The silver lining here is that UltraIronHubs had ordered himself a late Christmas/early Birthday gift of the brand spankin' new Garmin fenix, which meant that I would inherit his old 620 (the watch I gave him for his last birthday and secretly coveted for myself - see how that worked out for me??). So all I had to do was wait for UIH to get his new watch, which thankfully arrived yesterday afternoon. *whew*
So, this morning, I was trying to figure out my new Garmin while I was doing my warm-ups. It's a totally different everything from my old 310XT, and I didn't even know how to turn the darn thing on. It's going to take some fiddling to get the screens right and learn how to read it quickly without tripping over myself.
As I was getting ready to head out the door, UIH and the boys and I were talking about the gigantic list of Shit That Needs to Get Done before we have guests for Easter and I was doling out jobs and deciding how many miles I had time for, when it occurred to me that as of yesterday, I have a new source of help for running errands:
|That's Big Boy. Driving. I remember the day I got my license - I drove over to my friend Sarah's house without my mom's permission and got in trouble. Big Boy got to drive to Walmart and pick up toilet paper. I am the worst mom ever.|
|I also enjoy taking a walking break to take pictures of BABY DUCKLINGS! You have to look really hard, they blend in really well with their environment. I think there were six of them.

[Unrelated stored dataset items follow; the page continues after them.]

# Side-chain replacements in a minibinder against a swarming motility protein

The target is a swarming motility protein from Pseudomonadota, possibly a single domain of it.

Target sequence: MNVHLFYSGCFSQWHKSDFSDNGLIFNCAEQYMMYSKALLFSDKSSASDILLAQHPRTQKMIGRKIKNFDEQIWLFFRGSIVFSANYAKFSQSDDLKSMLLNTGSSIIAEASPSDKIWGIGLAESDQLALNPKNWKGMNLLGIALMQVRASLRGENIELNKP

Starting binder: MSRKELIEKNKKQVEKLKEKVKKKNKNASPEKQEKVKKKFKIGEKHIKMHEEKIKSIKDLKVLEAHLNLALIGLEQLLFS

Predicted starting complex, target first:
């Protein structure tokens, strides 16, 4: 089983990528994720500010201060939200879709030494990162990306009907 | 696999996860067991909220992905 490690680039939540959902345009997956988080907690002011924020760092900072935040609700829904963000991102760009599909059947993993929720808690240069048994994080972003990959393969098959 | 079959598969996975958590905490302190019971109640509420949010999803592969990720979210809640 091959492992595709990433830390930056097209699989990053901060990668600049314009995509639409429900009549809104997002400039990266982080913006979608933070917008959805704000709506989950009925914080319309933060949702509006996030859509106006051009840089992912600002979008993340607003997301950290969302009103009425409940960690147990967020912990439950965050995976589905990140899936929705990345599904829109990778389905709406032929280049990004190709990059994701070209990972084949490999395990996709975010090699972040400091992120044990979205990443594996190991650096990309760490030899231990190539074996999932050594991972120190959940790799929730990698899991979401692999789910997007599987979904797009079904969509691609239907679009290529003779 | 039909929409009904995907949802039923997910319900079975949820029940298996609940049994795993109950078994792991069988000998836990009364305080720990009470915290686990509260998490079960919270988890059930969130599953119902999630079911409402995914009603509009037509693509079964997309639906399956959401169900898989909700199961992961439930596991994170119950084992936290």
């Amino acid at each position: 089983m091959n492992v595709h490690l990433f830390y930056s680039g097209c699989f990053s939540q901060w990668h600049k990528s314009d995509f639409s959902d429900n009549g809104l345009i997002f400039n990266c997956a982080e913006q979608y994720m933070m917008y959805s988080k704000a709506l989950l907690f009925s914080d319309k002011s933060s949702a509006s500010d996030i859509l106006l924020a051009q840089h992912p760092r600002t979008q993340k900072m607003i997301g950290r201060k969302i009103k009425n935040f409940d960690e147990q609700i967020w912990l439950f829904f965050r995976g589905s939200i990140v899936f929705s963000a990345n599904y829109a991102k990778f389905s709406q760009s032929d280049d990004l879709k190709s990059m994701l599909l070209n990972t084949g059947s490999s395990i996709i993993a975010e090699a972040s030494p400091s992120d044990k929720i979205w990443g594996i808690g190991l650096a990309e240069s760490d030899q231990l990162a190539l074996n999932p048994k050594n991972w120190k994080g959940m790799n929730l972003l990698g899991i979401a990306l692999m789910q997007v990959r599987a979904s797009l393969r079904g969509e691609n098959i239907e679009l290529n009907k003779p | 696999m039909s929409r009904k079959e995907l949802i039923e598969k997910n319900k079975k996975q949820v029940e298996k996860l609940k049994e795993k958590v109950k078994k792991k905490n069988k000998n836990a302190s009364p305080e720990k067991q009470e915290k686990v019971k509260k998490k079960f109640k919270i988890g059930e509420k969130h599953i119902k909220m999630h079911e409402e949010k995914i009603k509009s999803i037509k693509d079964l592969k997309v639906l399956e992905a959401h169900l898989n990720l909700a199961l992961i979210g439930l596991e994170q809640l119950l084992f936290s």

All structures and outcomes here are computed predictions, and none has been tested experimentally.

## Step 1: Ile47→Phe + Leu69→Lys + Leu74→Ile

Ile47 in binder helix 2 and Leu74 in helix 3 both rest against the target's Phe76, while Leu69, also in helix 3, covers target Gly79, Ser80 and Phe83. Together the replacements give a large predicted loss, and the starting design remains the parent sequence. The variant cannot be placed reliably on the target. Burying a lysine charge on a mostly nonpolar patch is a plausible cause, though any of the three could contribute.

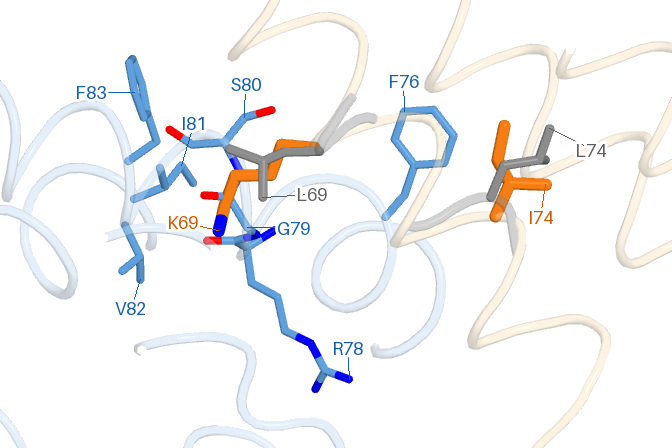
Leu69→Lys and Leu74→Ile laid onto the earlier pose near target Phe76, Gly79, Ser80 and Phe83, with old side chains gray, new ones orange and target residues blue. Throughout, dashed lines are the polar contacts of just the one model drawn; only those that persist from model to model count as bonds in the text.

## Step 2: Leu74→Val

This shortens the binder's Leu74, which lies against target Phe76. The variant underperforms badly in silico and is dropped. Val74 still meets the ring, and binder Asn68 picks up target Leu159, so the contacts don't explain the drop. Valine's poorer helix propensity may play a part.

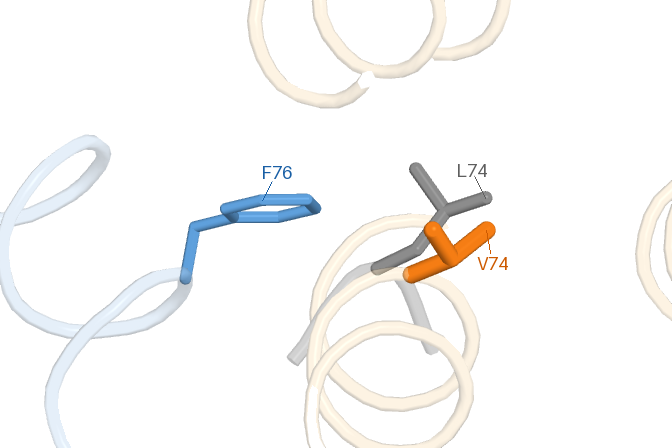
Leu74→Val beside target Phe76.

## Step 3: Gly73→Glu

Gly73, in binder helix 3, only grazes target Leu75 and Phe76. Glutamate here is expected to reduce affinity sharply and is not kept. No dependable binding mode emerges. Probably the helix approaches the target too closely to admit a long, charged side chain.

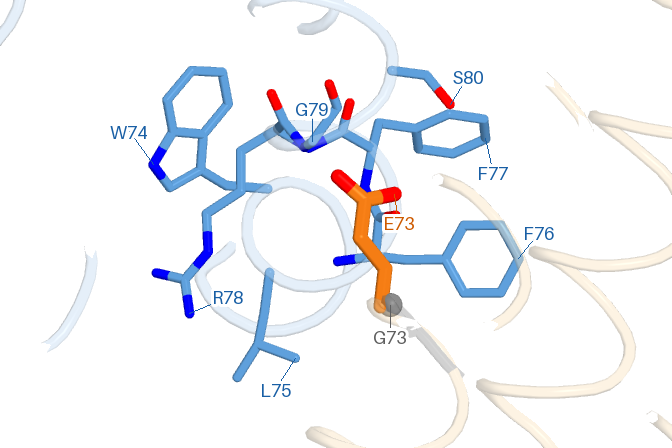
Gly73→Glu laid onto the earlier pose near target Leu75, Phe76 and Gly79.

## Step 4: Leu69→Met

So stinking cute!!|
|Conquering the overpass.|
At first, I was all "lone female on a path" looking for the nearest escape, and then I wondered if I was the jogger discovering a body. I paused my electronics and approached carefully, trying to decide what exactly I was seeing - pile of clothes? Actual person? Random mannequin? Threat? Or medical emergency?
It was a kid, maybe 18 years old. Lying on the ground. He twitched a little as I got close, so I started thinking seizure, but no. He was just really, really, really fucked up. He never looked directly at me enough for me to decide if he was drunk or high, but I asked him if he was okay and he mumbled something about waiting until it was light outside (this was in broad daylight, by the way, around 9 am). I asked him what he was doing and he said something about being okay, just hanging out. He was clean, and there was no obvious sign of trauma, and his clothes and his phone were newer than mine, so I asked him again if he needed anything, and after he told me he was "all good" I continued on.
Needless to say, that bothered me.
I re-routed for the trip home, going out to the main road in search of a police officer I could flag down (the police station was less than half a mile away and I see black and whites on this street all the time). As I got to the station, there happened to be two officers just getting out of their cars, so I raced across the street to tell them what I'd seen.
I don't imagine I looked like too much of an upstanding citizen myself right then, sweaty and out of breath, but I mentioned more than once that I had been out running. At the very least, they took notes and thanked me for my concern, so I feel like I did what I could.
I can't stop thinking about that kid's mom. I know that I'll never know the circumstances of his situation, so my mind is just filling in the blanks and sometimes that gets a little wild, you know?